Action item
Return the entries below word for word; no images should appear in the copy.

(Stored data entries)
——————————
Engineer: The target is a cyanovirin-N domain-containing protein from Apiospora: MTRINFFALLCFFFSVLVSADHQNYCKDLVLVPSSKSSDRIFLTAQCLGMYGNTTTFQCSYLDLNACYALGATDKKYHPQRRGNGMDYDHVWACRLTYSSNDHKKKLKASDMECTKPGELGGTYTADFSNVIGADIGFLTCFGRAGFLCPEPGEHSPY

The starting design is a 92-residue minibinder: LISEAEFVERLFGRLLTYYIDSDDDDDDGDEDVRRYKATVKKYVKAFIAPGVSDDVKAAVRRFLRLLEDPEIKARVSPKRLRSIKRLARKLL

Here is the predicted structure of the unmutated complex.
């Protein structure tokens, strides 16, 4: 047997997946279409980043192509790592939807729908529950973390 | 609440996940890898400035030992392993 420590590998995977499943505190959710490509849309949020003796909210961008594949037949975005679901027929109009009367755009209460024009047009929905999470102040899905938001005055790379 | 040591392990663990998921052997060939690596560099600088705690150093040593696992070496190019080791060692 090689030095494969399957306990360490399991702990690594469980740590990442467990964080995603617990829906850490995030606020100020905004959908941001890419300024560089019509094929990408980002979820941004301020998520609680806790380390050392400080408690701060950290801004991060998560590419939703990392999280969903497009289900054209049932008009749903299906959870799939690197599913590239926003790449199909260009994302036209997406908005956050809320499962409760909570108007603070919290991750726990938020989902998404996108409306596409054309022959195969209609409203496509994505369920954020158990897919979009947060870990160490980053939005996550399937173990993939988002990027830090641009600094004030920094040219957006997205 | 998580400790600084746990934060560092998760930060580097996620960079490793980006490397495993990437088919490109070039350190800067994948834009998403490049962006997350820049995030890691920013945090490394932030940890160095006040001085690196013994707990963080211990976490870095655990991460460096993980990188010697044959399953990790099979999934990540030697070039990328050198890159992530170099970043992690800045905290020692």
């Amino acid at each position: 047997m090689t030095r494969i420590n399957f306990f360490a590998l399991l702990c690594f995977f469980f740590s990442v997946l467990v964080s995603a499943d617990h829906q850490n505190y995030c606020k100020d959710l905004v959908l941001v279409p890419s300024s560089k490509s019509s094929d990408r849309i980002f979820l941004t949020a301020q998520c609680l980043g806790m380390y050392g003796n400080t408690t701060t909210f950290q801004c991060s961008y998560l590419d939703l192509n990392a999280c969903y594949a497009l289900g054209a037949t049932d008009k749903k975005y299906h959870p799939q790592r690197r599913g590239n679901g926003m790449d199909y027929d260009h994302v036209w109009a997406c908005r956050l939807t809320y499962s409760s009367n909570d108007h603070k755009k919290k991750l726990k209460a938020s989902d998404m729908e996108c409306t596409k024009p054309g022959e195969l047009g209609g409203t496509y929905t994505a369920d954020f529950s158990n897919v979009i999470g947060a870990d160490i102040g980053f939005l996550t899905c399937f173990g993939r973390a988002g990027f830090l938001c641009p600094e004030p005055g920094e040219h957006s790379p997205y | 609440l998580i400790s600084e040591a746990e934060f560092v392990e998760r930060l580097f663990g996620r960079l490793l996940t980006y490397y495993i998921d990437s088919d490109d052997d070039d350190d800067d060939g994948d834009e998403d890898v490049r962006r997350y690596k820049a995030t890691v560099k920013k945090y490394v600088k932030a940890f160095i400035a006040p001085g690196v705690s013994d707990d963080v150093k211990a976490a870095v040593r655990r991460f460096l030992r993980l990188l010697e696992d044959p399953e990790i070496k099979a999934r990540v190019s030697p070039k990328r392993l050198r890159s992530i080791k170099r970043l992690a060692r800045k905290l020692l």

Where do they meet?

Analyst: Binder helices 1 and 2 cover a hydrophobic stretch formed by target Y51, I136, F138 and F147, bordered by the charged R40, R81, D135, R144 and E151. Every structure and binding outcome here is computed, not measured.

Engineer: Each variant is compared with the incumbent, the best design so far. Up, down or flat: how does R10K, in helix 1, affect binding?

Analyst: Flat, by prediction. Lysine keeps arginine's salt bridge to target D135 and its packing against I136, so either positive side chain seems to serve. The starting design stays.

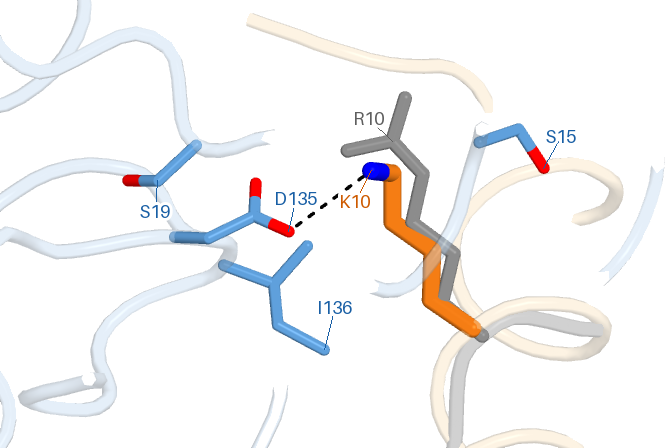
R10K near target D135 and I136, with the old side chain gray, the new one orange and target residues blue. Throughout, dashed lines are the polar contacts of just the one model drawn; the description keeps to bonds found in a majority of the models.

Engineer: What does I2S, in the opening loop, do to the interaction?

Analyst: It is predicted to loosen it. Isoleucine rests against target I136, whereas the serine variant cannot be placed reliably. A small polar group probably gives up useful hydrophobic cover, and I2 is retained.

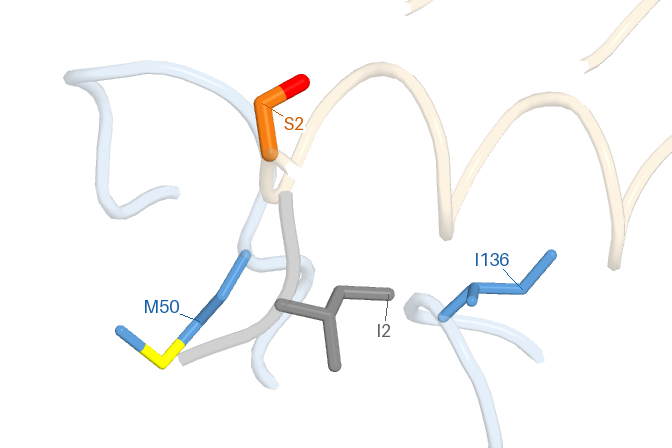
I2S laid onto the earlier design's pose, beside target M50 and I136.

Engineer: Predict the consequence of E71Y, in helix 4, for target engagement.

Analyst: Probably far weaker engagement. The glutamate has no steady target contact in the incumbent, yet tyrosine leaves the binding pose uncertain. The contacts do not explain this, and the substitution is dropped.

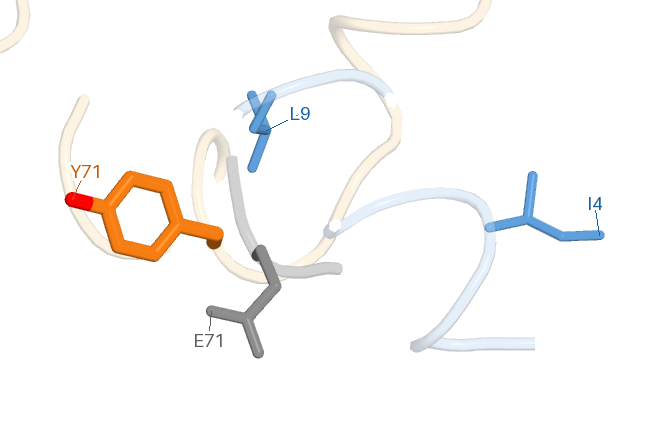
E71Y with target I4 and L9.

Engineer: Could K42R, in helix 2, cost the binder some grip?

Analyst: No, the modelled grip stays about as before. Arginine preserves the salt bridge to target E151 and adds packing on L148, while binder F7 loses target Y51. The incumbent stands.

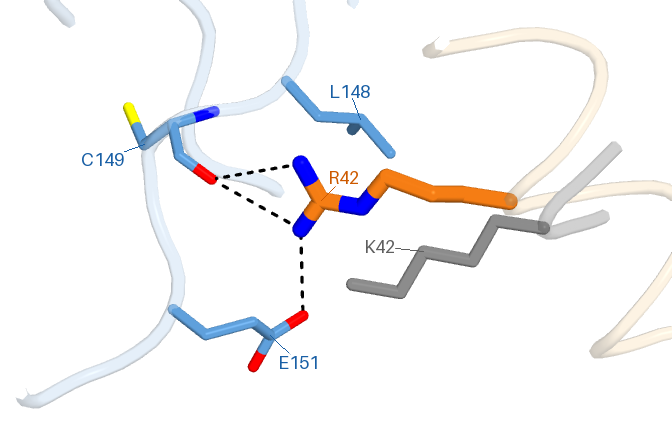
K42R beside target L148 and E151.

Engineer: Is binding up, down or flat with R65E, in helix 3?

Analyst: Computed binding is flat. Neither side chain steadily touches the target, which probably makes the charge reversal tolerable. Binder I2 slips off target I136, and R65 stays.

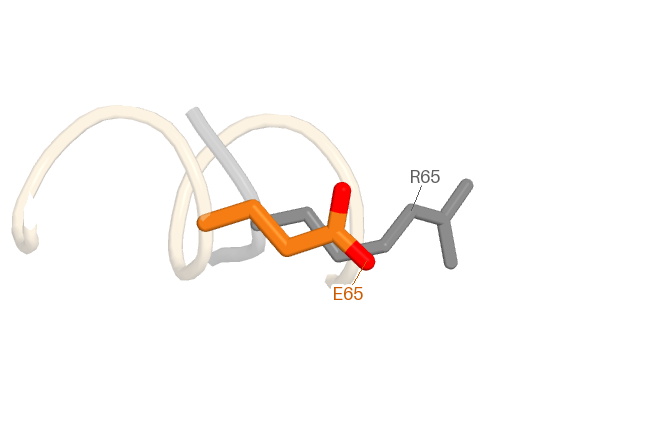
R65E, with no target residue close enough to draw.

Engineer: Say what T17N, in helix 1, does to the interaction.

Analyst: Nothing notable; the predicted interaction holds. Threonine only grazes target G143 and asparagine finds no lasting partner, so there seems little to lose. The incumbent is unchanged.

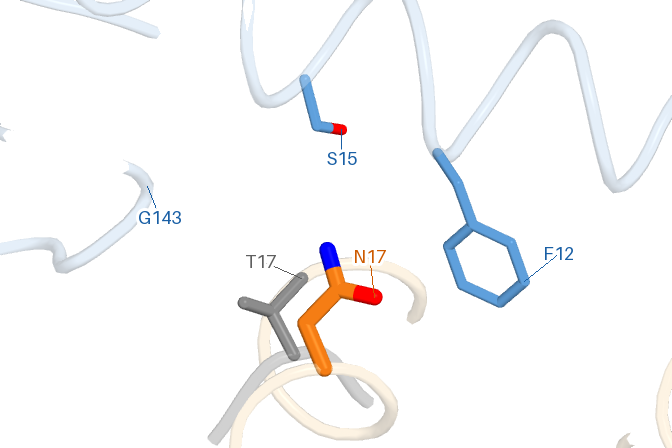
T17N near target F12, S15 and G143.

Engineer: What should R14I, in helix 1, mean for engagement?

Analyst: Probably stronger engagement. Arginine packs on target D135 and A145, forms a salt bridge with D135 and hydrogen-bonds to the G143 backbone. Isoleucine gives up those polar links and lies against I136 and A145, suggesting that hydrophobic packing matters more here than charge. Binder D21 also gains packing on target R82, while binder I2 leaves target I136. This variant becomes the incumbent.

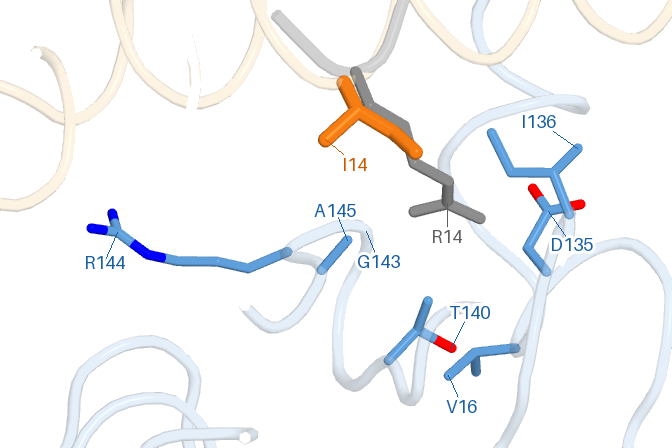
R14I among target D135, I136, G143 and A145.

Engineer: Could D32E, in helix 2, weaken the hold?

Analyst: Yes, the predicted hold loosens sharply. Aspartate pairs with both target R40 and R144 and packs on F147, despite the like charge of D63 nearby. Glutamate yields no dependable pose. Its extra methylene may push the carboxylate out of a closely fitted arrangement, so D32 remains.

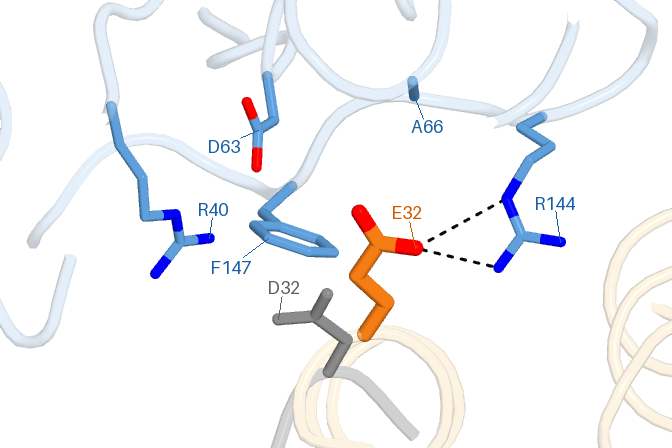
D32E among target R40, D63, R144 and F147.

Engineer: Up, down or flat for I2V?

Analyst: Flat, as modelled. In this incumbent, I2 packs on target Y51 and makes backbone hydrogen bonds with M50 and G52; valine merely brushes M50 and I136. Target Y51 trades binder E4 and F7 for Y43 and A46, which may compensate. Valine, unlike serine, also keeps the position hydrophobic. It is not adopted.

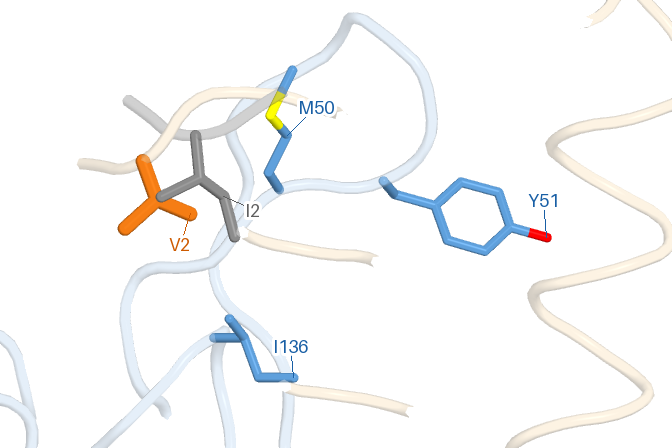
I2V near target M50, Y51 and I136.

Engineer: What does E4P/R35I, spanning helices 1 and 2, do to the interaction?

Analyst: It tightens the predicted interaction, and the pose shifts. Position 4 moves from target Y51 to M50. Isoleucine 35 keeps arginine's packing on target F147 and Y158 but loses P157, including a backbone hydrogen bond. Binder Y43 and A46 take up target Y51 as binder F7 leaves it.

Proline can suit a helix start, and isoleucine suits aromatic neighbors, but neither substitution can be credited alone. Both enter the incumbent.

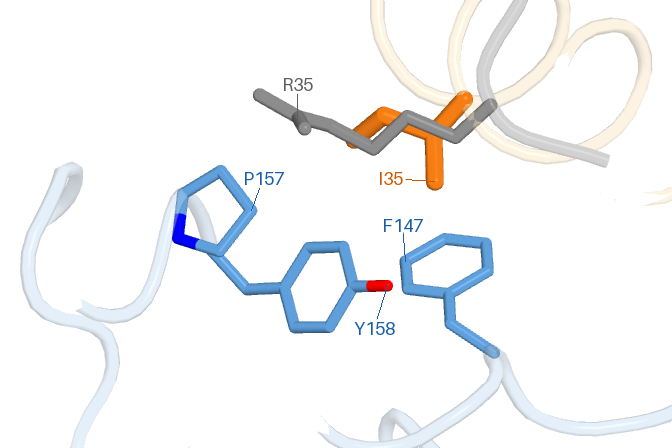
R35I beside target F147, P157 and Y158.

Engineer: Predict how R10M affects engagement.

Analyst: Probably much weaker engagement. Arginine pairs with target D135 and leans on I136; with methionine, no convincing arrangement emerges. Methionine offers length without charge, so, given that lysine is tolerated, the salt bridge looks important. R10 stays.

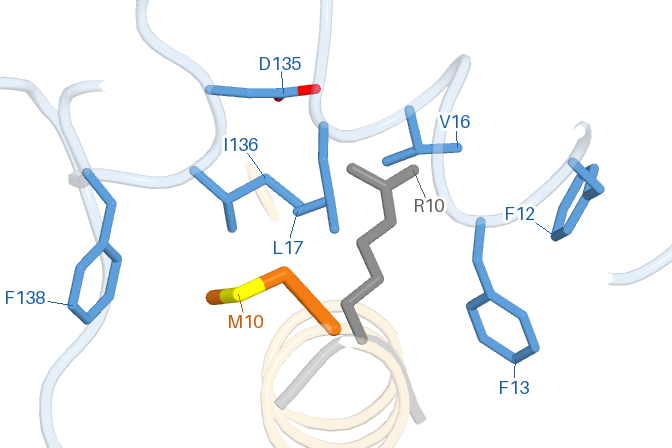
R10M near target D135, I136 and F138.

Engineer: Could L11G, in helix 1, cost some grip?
——————————
Response for this exercise
Engineer: The target is a cyanovirin-N domain-containing protein from Apiospora: MTRINFFALLCFFFSVLVSADHQNYCKDLVLVPSSKSSDRIFLTAQCLGMYGNTTTFQCSYLDLNACYALGATDKKYHPQRRGNGMDYDHVWACRLTYSSNDHKKKLKASDMECTKPGELGGTYTADFSNVIGADIGFLTCFGRAGFLCPEPGEHSPY

The starting design is a 92-residue minibinder: LISEAEFVERLFGRLLTYYIDSDDDDDDGDEDVRRYKATVKKYVKAFIAPGVSDDVKAAVRRFLRLLEDPEIKARVSPKRLRSIKRLARKLL

Here is the predicted structure of the unmutated complex.
């Protein structure tokens, strides 16, 4: 047997997946279409980043192509790592939807729908529950973390 | 609440996940890898400035030992392993 420590590998995977499943505190959710490509849309949020003796909210961008594949037949975005679901027929109009009367755009209460024009047009929905999470102040899905938001005055790379 | 040591392990663990998921052997060939690596560099600088705690150093040593696992070496190019080791060692 090689030095494969399957306990360490399991702990690594469980740590990442467990964080995603617990829906850490995030606020100020905004959908941001890419300024560089019509094929990408980002979820941004301020998520609680806790380390050392400080408690701060950290801004991060998560590419939703990392999280969903497009289900054209049932008009749903299906959870799939690197599913590239926003790449199909260009994302036209997406908005956050809320499962409760909570108007603070919290991750726990938020989902998404996108409306596409054309022959195969209609409203496509994505369920954020158990897919979009947060870990160490980053939005996550399937173990993939988002990027830090641009600094004030920094040219957006997205 | 998580400790600084746990934060560092998760930060580097996620960079490793980006490397495993990437088919490109070039350190800067994948834009998403490049962006997350820049995030890691920013945090490394932030940890160095006040001085690196013994707990963080211990976490870095655990991460460096993980990188010697044959399953990790099979999934990540030697070039990328050198890159992530170099970043992690800045905290020692």
């Amino acid at each position: 047997m090689t030095r494969i420590n399957f306990f360490a590998l399991l702990c690594f995977f469980f740590s990442v997946l467990v964080s995603a499943d617990h829906q850490n505190y995030c606020k100020d959710l905004v959908l941001v279409p890419s300024s560089k490509s019509s094929d990408r849309i980002f979820l941004t949020a301020q998520c609680l980043g806790m380390y050392g003796n400080t408690t701060t909210f950290q801004c991060s961008y998560l590419d939703l192509n990392a999280c969903y594949a497009l289900g054209a037949t049932d008009k749903k975005y299906h959870p799939q790592r690197r599913g590239n679901g926003m790449d199909y027929d260009h994302v036209w109009a997406c908005r956050l939807t809320y499962s409760s009367n909570d108007h603070k755009k919290k991750l726990k209460a938020s989902d998404m729908e996108c409306t596409k024009p054309g022959e195969l047009g209609g409203t496509y929905t994505a369920d954020f529950s158990n897919v979009i999470g947060a870990d160490i102040g980053f939005l996550t899905c399937f173990g993939r973390a988002g990027f830090l938001c641009p600094e004030p005055g920094e040219h957006s790379p997205y | 609440l998580i400790s600084e040591a746990e934060f560092v392990e998760r930060l580097f663990g996620r960079l490793l996940t980006y490397y495993i998921d990437s088919d490109d052997d070039d350190d800067d060939g994948d834009e998403d890898v490049r962006r997350y690596k820049a995030t890691v560099k920013k945090y490394v600088k932030a940890f160095i400035a006040p001085g690196v705690s013994d707990d963080v150093k211990a976490a870095v040593r655990r991460f460096l030992r993980l990188l010697e696992d044959p399953e990790i070496k099979a999934r990540v190019s030697p070039k990328r392993l050198r890159s992530i080791k170099r970043l992690a060692r800045k905290l020692l």

Where do they meet?

Analyst: Binder helices 1 and 2 cover a hydrophobic stretch formed by target Y51, I136, F138 and F147, bordered by the charged R40, R81, D135, R144 and E151. Every structure and binding outcome here is computed, not measured.

Engineer: Each variant is compared with the incumbent, the best design so far. Up, down or flat: how does R10K, in helix 1, affect binding?

Analyst: Flat, by prediction. Lysine keeps arginine's salt bridge to target D135 and its packing against I136, so either positive side chain seems to serve. The starting design stays.

R10K near target D135 and I136, with the old side chain gray, the new one orange and target residues blue. Throughout, dashed lines are the polar contacts of just the one model drawn; the description keeps to bonds found in a majority of the models.

Engineer: What does I2S, in the opening loop, do to the interaction?

Analyst: It is predicted to loosen it. Isoleucine rests against target I136, whereas the serine variant cannot be placed reliably. A small polar group probably gives up useful hydrophobic cover, and I2 is retained.

I2S laid onto the earlier design's pose, beside target M50 and I136.

Engineer: Predict the consequence of E71Y, in helix 4, for target engagement.

Analyst: Probably far weaker engagement. The glutamate has no steady target contact in the incumbent, yet tyrosine leaves the binding pose uncertain. The contacts do not explain this, and the substitution is dropped.

E71Y with target I4 and L9.

Engineer: Could K42R, in helix 2, cost the binder some grip?

Analyst: No, the modelled grip stays about as before. Arginine preserves the salt bridge to target E151 and adds packing on L148, while binder F7 loses target Y51. The incumbent stands.

K42R beside target L148 and E151.

Engineer: Is binding up, down or flat with R65E, in helix 3?

Analyst: Computed binding is flat. Neither side chain steadily touches the target, which probably makes the charge reversal tolerable. Binder I2 slips off target I136, and R65 stays.

R65E, with no target residue close enough to draw.

Engineer: Say what T17N, in helix 1, does to the interaction.

Analyst: Nothing notable; the predicted interaction holds. Threonine only grazes target G143 and asparagine finds no lasting partner, so there seems little to lose. The incumbent is unchanged.

T17N near target F12, S15 and G143.

Engineer: What should R14I, in helix 1, mean for engagement?

Analyst: Probably stronger engagement. Arginine packs on target D135 and A145, forms a salt bridge with D135 and hydrogen-bonds to the G143 backbone. Isoleucine gives up those polar links and lies against I136 and A145, suggesting that hydrophobic packing matters more here than charge. Binder D21 also gains packing on target R82, while binder I2 leaves target I136. This variant becomes the incumbent.

R14I among target D135, I136, G143 and A145.

Engineer: Could D32E, in helix 2, weaken the hold?

Analyst: Yes, the predicted hold loosens sharply. Aspartate pairs with both target R40 and R144 and packs on F147, despite the like charge of D63 nearby. Glutamate yields no dependable pose. Its extra methylene may push the carboxylate out of a closely fitted arrangement, so D32 remains.

D32E among target R40, D63, R144 and F147.

Engineer: Up, down or flat for I2V?

Analyst: Flat, as modelled. In this incumbent, I2 packs on target Y51 and makes backbone hydrogen bonds with M50 and G52; valine merely brushes M50 and I136. Target Y51 trades binder E4 and F7 for Y43 and A46, which may compensate. Valine, unlike serine, also keeps the position hydrophobic. It is not adopted.

I2V near target M50, Y51 and I136.

Engineer: What does E4P/R35I, spanning helices 1 and 2, do to the interaction?

Analyst: It tightens the predicted interaction, and the pose shifts. Position 4 moves from target Y51 to M50. Isoleucine 35 keeps arginine's packing on target F147 and Y158 but loses P157, including a backbone hydrogen bond. Binder Y43 and A46 take up target Y51 as binder F7 leaves it.

Proline can suit a helix start, and isoleucine suits aromatic neighbors, but neither substitution can be credited alone. Both enter the incumbent.

R35I beside target F147, P157 and Y158.

Engineer: Predict how R10M affects engagement.

Analyst: Probably much weaker engagement. Arginine pairs with target D135 and leans on I136; with methionine, no convincing arrangement emerges. Methionine offers length without charge, so, given that lysine is tolerated, the salt bridge looks important. R10 stays.

R10M near target D135, I136 and F138.

Engineer: Could L11G, in helix 1, cost some grip?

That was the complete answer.